JF Abercomby laid out several excellent courses across England during his lifetime and Knowle Park is another cracker. It’s the hundreds of deer that roam the course and wider estate that Knole is probably famous for, but it’s a course layout that deserves greater credit amongst top course enthusiasts. Parkland by name but truly a hybrid of different course terrains, the ’87 storm cleared many of the trees that have opened up the landscape meaning that it’s less penned in than most parkland courses. Knole Park also has a strong blend of heathland, moorland and even downland characteristics woven through various segments of the course. Hilly in nature, but still plenty walkable, the constantly changing physical attributes of the course provide some lovely variety to the routing.
The benched green at 2 and trio of gorgeous valley holes from 3 to 5 mean that you don’t have to wait long for the delights to appear at Knole Park, but it’s when you climb out of the valley at 6 where you’ll discover the contrasting terrain which Knole Park is blessed with.

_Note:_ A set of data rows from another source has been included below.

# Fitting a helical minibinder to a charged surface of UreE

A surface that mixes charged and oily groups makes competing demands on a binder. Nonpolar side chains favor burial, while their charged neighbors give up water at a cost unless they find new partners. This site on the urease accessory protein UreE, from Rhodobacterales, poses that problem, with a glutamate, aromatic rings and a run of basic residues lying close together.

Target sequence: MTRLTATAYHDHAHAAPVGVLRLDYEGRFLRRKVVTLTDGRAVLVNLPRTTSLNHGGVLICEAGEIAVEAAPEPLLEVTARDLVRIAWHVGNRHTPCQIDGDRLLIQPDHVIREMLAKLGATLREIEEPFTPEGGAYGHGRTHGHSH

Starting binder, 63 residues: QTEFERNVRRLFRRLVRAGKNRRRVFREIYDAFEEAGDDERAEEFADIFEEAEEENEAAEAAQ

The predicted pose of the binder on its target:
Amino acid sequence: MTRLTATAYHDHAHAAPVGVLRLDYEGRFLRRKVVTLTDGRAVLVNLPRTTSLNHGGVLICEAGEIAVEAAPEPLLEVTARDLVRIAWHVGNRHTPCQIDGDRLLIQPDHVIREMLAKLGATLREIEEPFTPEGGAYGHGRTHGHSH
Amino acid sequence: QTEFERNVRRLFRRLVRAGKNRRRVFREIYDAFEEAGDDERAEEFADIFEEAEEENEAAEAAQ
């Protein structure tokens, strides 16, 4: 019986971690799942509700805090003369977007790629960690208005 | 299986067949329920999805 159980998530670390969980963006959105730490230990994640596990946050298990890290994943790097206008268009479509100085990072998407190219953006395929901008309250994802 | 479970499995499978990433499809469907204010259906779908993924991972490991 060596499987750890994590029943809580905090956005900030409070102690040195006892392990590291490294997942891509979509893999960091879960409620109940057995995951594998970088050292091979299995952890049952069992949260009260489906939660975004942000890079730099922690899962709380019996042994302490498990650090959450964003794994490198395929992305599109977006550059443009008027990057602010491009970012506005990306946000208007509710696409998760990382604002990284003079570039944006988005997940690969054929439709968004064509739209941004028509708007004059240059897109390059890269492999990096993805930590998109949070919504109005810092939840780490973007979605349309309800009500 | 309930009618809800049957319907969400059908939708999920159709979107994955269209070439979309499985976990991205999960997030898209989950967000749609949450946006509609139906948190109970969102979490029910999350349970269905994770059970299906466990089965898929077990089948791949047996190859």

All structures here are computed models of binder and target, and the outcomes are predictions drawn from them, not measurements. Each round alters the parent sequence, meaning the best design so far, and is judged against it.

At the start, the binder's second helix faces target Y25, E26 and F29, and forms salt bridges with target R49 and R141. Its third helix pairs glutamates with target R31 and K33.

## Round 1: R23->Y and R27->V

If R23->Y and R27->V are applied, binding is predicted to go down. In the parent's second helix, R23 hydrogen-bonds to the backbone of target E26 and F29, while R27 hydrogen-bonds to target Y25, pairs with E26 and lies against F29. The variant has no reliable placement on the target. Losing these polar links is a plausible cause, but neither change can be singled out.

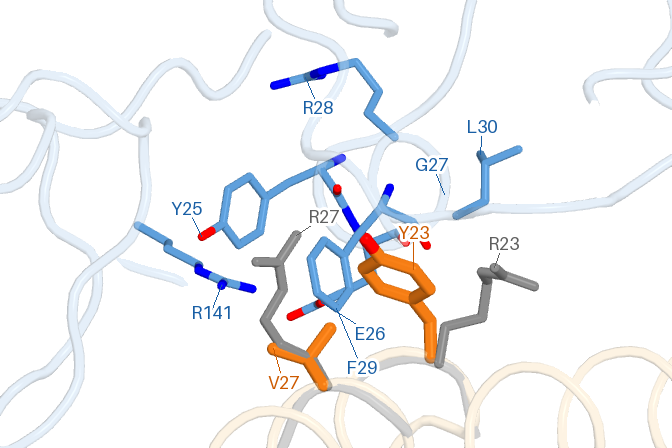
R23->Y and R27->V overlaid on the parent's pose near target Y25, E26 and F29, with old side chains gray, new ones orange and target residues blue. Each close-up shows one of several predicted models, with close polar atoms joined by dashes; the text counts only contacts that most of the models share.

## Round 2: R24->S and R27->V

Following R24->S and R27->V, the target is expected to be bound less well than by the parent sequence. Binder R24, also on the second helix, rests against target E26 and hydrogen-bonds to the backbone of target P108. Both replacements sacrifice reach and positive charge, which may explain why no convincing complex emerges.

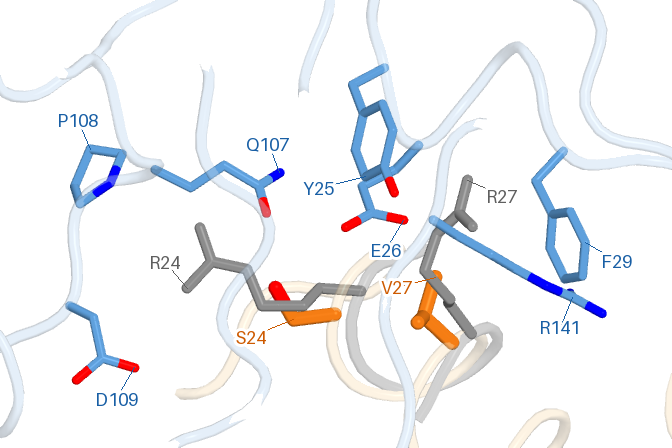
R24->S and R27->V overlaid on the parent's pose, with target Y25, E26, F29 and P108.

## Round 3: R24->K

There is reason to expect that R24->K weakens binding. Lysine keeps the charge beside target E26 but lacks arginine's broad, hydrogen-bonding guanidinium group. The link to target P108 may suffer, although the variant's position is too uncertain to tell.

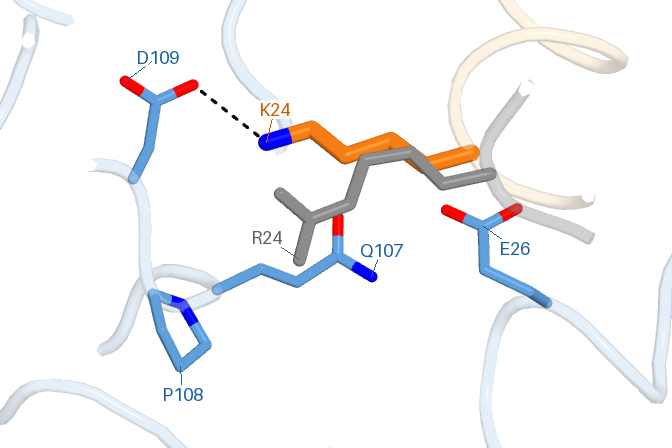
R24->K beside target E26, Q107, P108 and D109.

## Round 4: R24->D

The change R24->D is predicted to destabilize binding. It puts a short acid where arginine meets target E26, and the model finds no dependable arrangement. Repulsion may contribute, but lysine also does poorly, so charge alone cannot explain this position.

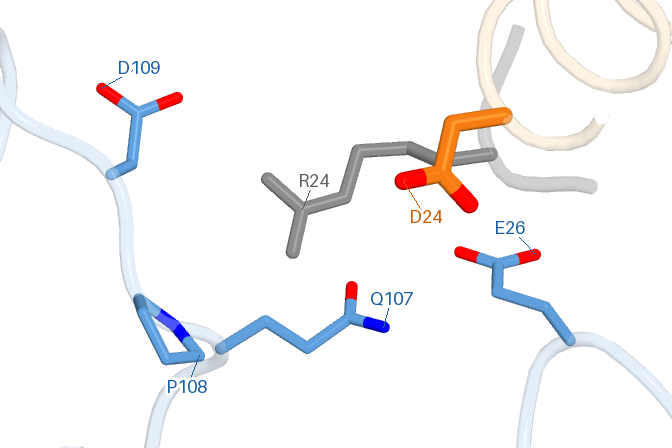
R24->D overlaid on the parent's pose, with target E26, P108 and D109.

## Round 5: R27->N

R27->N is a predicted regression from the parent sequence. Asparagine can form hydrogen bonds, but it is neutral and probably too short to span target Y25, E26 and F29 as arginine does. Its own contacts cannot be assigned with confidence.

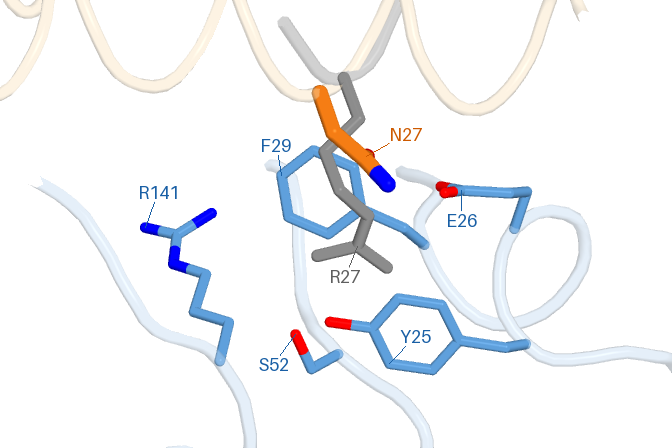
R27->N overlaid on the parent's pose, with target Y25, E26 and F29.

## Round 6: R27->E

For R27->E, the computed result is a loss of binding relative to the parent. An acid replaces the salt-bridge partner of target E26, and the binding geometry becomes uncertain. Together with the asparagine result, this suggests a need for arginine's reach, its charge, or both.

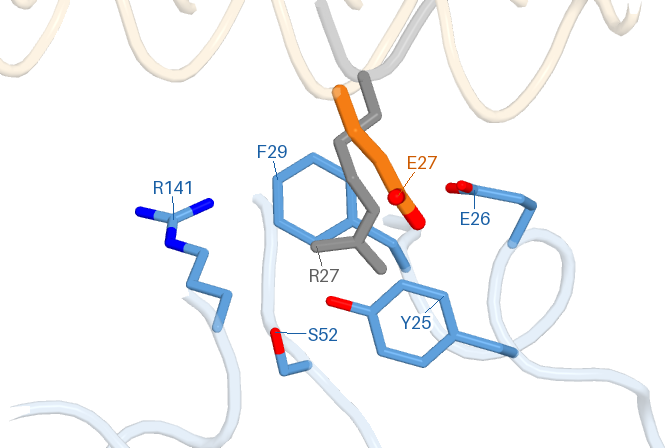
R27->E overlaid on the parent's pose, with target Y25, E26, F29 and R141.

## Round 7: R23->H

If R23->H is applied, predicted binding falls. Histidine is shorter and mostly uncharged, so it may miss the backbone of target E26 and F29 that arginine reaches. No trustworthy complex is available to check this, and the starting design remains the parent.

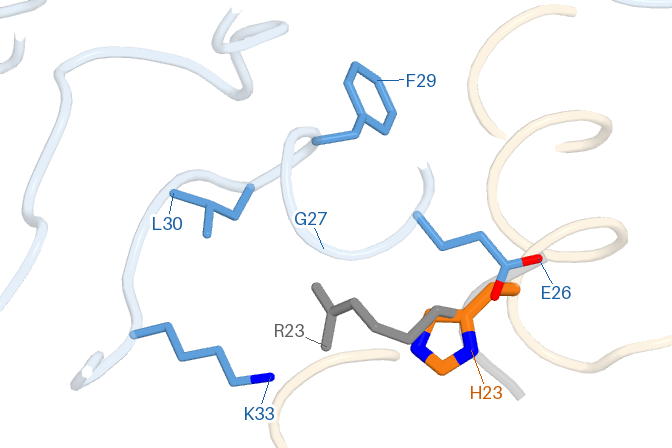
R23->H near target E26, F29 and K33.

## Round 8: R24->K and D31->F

Comparable to moorland in style and sharing its boundary with the walls of Knole House, holes 6 and 7 provide less of a visual feast from what’s been presented previously, due to it being played over anthill pockmarked grassland, but they’re holes that provide a stern challenge and I personally enjoyed the juxtaposition in panorama and the strategic thinking required on these holes.
8’s a delicious par three that offers a wonderful view back into the undulating terrain where you’re greeted with a lovely vista from the tee with three greens stacked one behind the other in tiers. The next few holes immediately after the turn are typical parkland and pleasant in nature, but aren’t graced with the same beautiful terrain that the rest of the course is afforded, so this was admittedly the section of the course that I was less taken by. Having said that, Knole Park then knocks one out of the park at 12. A rip-snorter of a long par three, this hole is played to a raised green over a depression in the ground where four bunkers are then embedded into the hill-face guarding the green from a mis-struck tee shot. But it’s the humped-back ridge through the middle of the green that provides the cherry on the top of this fine short hole. Simply delightful.
Following this, Knole Park then returns to the rolling ground, routed back through the dips and valleys that you visited in the earlier part of the round. I love how the flag is perched high upon a hilltop at 13 as if Sir Edmund Hillary planted it there, staring down on you as you climb your way up the inclined fairway. The big dipper of a par five on 15 returns you to the plateau where the round started whilst the WWII crater on the edge of the 17th fairway to gobble up that pushed tee shot offers another fun architectural highlight.
Knole Park is a true Kent gem, and given its status as the county's premier inland course, would be my recommendation for a warm-up round to those visitors hopping fresh off the plane before travelling to fight with the links on the Kent seaside coast.
As a final side-note, but none less noteworthy than what I’ve written before, Knole Park recently offered free rounds of golf to NHS workers as we came out of the Covid-19 lockdown. Philanthropic golf clubs are a rare breed and the team at Knole Park should be applauded for this generosity.